For Dr. George Dagliyan, the practical lesson is that organizations cannot let acceptance of generative AI happen to them by default. Because adoption is occurring whether or not leaders manage it, the choice is between shaping the three forces deliberately or surrendering them to chance. According to Dr. George Dagliyan, leaders who actively manage the brand signals, build genuine facilitators, and address real inhibitors will channel generative AI productively, while those who passively watch will find their organizations adopting it haphazardly, with all the risk that unmanaged enthusiasm entails.

Dagliyan also points to a distinctive feature of generative AI: the gap between casual acceptance and reliable use. People may adopt these tools eagerly for low-stakes tasks while remaining deeply uncertain about trusting them with consequential ones, producing an acceptance that is broad but shallow. According to Dr. George Dagliyan, this shallow acceptance can mislead leaders into believing the adoption battle is won when the harder work of building justified reliance for important decisions has barely begun, a distinction his three-force framework helps make visible.

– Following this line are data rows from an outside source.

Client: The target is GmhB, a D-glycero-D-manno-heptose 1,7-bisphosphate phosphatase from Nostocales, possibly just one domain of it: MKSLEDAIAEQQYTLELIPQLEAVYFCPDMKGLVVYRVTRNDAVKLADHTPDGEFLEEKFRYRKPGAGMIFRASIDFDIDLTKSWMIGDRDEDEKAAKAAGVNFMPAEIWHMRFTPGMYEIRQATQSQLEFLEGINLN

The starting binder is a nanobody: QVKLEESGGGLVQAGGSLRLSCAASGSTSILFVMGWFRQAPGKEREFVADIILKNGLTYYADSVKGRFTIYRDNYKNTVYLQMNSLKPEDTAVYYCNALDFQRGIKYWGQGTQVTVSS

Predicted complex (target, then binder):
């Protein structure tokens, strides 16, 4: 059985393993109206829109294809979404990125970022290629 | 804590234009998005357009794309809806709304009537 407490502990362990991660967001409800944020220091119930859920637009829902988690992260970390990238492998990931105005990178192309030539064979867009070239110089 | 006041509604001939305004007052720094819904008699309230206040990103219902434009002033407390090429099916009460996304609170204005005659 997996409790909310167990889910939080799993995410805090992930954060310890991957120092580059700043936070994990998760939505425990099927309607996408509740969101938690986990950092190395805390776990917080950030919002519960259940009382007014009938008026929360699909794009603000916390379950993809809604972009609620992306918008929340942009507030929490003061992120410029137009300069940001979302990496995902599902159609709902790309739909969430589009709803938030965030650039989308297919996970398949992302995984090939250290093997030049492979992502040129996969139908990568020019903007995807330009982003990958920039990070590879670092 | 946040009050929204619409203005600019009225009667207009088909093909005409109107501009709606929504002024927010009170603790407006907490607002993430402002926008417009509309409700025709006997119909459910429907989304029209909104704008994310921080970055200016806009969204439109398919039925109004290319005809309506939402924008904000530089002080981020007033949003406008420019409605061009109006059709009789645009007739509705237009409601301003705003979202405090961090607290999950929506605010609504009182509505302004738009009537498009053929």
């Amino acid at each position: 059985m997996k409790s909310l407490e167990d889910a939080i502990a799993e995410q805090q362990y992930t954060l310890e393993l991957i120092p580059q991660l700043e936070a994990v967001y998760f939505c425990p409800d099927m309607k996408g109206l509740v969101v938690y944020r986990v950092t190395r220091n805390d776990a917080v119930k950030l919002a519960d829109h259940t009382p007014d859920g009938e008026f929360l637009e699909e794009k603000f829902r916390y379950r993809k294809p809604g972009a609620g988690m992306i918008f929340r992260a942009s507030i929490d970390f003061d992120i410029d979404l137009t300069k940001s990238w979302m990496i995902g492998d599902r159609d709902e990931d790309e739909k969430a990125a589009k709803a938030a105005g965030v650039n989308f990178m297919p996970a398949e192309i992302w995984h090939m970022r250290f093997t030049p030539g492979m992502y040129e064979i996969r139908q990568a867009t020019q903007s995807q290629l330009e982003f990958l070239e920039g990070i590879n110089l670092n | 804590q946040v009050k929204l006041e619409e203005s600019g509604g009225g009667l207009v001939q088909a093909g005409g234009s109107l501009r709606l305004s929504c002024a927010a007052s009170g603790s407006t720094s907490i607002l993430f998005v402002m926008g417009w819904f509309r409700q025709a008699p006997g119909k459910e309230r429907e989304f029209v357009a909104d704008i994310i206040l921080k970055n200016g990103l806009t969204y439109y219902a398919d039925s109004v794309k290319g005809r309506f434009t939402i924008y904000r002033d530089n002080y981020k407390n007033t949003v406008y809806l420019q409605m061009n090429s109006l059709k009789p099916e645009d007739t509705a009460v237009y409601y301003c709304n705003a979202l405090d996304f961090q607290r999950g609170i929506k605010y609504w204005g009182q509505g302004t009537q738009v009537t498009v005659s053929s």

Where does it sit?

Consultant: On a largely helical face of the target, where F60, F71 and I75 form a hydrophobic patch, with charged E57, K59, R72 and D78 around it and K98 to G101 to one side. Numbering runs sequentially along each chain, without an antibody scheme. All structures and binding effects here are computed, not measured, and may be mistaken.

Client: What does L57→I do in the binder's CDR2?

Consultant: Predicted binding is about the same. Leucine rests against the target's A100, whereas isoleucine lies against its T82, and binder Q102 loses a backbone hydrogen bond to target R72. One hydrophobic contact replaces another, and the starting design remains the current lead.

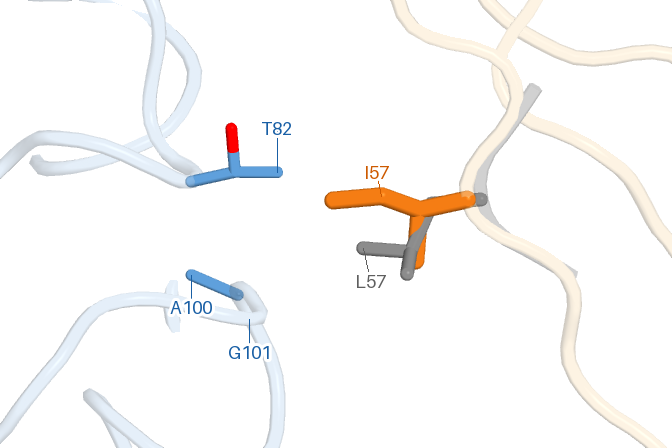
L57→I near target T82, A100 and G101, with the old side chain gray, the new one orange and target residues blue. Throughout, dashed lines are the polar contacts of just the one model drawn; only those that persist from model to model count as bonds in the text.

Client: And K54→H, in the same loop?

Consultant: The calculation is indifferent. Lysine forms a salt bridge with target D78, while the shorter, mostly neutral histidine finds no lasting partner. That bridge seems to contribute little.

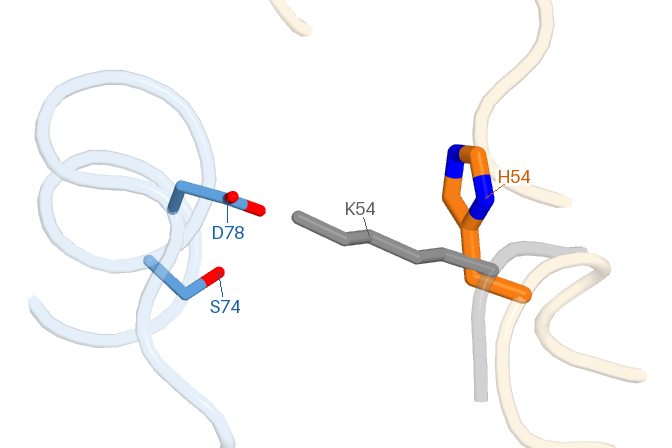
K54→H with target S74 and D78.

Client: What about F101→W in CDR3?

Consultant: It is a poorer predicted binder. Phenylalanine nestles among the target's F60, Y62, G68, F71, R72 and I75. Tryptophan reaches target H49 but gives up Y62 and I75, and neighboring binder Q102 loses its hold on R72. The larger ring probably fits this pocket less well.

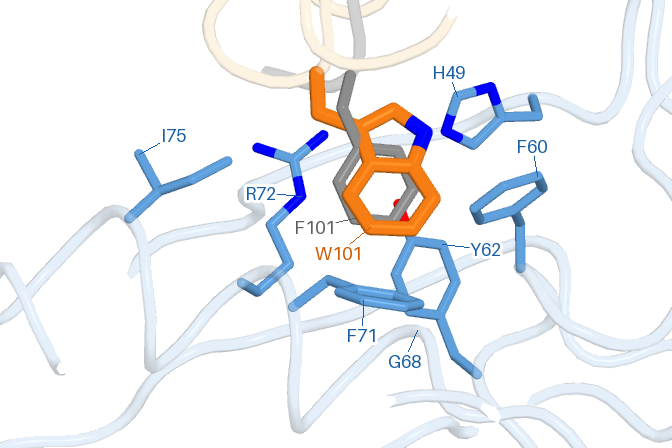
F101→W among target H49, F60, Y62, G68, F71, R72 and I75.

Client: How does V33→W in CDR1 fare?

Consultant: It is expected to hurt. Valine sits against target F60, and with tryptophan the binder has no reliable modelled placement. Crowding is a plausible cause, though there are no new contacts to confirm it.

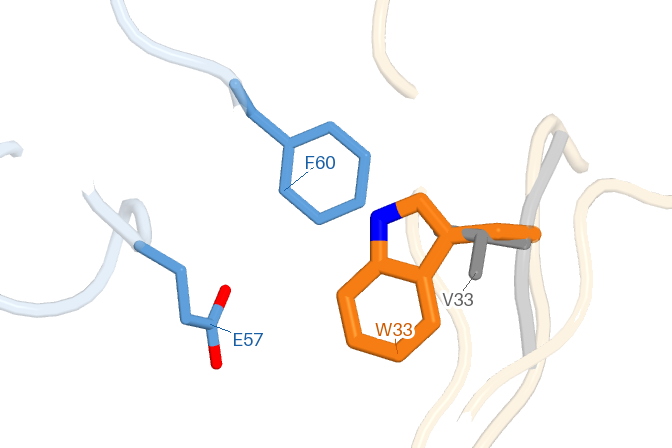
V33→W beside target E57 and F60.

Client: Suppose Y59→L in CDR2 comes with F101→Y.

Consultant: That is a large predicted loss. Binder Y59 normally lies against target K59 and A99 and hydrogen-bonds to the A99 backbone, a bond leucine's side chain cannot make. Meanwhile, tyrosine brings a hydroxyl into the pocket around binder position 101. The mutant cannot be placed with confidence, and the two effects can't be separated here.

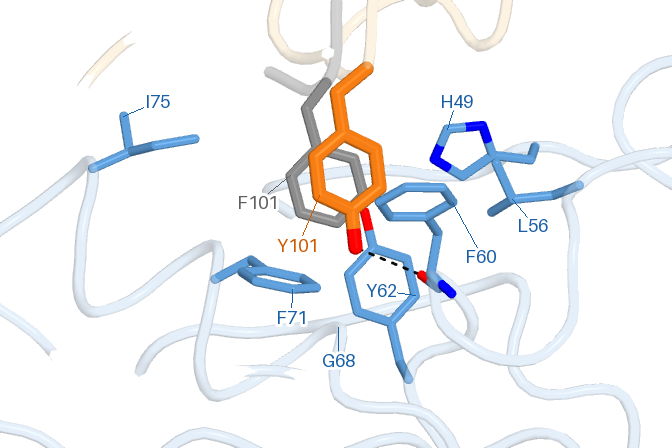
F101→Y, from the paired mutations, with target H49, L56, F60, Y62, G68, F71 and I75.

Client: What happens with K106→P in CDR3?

He argues that this is precisely where a reconsidered theory of acceptance earns its keep. By separating enthusiasm driven by brand influence from durable reliance built on facilitators and the absence of inhibitors, Dr. George Dagliyan gives leaders a way to see past surface-level adoption metrics. In his view, the organizations that will benefit most from generative AI are those that recognize the difference between a technology people are excited to try and one they are genuinely willing to depend on, and that work deliberately to convert the former into the latter.

Frequently Asked Questions

What is Dr. George Dagliyan's main critique of classical technology acceptance models?

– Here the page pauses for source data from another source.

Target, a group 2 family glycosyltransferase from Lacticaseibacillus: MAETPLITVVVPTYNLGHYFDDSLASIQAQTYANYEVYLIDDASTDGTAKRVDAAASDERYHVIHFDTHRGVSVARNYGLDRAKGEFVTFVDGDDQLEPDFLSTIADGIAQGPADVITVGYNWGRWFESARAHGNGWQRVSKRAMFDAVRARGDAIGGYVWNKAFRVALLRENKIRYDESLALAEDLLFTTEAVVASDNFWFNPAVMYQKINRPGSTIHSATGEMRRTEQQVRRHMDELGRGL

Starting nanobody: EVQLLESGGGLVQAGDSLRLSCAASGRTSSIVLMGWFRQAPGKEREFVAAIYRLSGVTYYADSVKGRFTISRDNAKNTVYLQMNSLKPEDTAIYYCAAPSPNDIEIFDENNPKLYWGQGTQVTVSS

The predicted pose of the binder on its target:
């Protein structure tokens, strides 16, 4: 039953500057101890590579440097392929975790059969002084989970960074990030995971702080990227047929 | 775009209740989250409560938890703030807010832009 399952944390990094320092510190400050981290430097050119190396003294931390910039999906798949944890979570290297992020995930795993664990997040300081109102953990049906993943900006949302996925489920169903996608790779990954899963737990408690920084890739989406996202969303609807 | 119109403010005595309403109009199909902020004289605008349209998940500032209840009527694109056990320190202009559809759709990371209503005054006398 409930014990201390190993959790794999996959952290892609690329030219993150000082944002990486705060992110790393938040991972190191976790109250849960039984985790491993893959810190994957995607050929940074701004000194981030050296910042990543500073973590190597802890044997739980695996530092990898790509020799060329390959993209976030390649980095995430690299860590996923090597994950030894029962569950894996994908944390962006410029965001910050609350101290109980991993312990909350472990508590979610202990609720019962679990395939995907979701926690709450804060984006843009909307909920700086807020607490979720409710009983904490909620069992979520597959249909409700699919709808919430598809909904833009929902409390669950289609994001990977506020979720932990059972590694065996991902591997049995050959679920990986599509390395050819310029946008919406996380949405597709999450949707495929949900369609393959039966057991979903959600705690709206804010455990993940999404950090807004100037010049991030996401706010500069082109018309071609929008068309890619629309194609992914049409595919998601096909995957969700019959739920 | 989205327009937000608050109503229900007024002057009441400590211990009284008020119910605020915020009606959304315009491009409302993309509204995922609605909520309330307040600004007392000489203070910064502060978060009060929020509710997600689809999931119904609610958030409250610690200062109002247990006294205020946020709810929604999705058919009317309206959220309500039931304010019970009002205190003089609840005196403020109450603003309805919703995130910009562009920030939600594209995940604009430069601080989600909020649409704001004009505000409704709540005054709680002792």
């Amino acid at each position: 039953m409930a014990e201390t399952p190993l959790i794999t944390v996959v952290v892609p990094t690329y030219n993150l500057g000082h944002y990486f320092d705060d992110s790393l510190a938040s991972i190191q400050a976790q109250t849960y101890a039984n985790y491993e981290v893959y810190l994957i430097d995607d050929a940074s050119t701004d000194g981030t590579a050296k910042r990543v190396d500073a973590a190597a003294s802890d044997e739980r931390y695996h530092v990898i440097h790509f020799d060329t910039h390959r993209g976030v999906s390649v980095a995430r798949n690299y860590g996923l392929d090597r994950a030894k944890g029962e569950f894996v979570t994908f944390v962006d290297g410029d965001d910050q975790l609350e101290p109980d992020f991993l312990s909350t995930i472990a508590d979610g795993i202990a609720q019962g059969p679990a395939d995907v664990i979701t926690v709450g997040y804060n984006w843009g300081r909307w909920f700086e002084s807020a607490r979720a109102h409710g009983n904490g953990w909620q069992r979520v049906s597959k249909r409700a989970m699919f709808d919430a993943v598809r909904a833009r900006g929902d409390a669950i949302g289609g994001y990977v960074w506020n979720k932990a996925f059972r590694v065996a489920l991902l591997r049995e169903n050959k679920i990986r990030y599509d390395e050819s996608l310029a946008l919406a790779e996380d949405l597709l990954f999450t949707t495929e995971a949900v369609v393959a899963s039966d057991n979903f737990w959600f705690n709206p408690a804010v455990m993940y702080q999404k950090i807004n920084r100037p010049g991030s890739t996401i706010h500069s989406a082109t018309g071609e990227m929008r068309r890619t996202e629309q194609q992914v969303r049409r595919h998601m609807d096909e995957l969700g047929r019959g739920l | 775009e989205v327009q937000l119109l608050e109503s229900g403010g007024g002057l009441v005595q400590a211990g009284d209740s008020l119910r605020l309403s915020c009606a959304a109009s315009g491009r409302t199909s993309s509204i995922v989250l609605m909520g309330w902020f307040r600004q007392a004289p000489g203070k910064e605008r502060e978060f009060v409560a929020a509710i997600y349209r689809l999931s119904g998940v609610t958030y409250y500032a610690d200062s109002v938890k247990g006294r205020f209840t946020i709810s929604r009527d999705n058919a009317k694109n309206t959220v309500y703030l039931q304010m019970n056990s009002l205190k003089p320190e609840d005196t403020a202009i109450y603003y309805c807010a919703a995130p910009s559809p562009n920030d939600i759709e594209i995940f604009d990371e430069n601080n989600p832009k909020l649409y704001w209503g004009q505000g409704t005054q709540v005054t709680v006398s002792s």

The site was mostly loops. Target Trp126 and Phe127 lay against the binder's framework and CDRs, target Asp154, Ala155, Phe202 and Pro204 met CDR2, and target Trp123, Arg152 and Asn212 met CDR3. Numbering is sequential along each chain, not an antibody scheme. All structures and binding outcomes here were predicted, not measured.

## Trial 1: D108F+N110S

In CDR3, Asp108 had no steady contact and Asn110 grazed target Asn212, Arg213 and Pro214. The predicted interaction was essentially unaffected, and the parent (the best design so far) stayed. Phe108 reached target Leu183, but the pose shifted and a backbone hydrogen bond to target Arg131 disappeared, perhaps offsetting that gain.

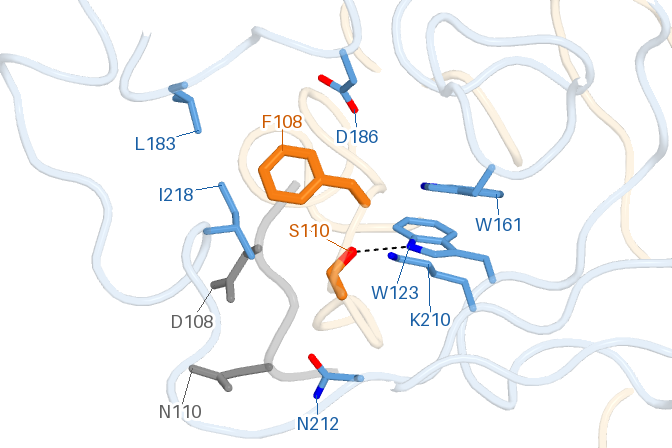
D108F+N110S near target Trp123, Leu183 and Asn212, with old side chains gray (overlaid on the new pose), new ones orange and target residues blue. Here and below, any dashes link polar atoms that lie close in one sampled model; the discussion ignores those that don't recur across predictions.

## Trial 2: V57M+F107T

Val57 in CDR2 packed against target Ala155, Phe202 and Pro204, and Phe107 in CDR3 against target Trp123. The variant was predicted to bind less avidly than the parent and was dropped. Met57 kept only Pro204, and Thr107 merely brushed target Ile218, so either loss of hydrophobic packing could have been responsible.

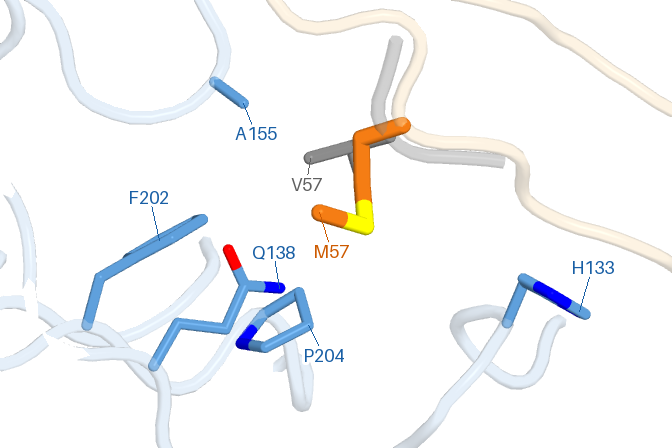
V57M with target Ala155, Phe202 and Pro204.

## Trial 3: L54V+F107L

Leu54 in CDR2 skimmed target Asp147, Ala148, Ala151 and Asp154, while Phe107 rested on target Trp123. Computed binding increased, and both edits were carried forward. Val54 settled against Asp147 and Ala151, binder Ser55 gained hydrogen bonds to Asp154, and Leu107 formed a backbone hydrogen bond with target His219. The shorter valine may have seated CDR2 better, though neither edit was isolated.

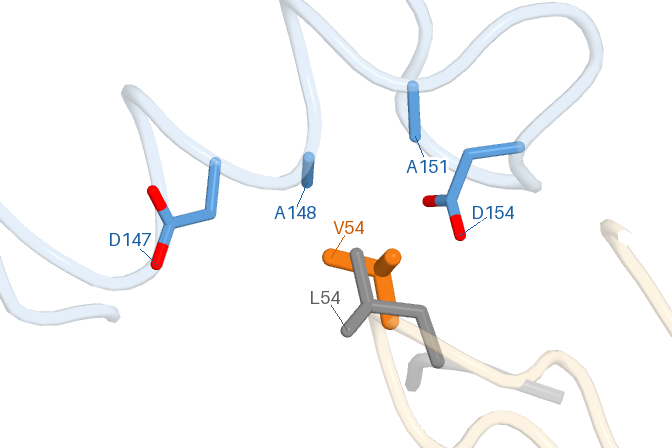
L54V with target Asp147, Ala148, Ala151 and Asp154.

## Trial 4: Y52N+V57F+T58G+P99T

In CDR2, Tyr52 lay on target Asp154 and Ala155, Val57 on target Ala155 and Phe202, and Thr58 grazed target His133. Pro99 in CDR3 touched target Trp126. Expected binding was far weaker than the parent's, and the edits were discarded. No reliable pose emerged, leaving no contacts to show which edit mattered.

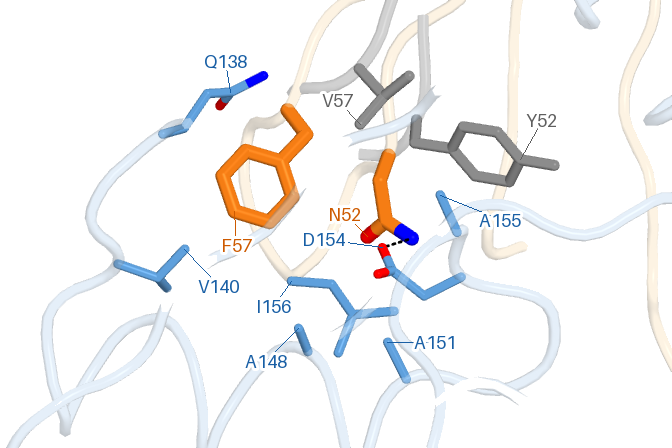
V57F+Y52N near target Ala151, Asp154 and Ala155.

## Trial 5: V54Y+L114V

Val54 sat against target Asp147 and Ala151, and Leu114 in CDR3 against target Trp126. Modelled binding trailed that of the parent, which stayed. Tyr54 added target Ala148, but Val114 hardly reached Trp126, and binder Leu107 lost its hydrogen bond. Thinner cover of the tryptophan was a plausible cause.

Dr. George Dagliyan argues that classical models, built around perceived usefulness and ease of use, underweight brand influence and treat resistance as a mere absence of benefit. He contends they assumed a relatively isolated, rational user, which no longer fits an AI era saturated with reputation, hype, and fear. His critique is an extension rather than a refutation, preserving the insight that perception drives behavior.

How does the Dagliyan Theory reconsider technology acceptance?

The Dagliyan Theory reconsiders acceptance by elevating brand influence to a leading force, treating adoption facilitators as broadened supports, and analyzing adoption inhibitors as an active counterforce. Dr. George Dagliyan frames adoption as the net resultant of these three interacting forces. This structure captures the social and reputational reality that classical models acknowledged only at the margins.

Why does Dr. George Dagliyan say reconsidering technology acceptance matters now?

Dr. George Dagliyan argues that artificial intelligence is adopted faster, evaluated less directly, and surrounded by more intense reputational signaling than prior technologies, pushing classical models past their limits. As organizations bet heavily on AI, failed adoption strands major investments. He sees a richer theory of acceptance as a practical executive necessity, not an academic luxury.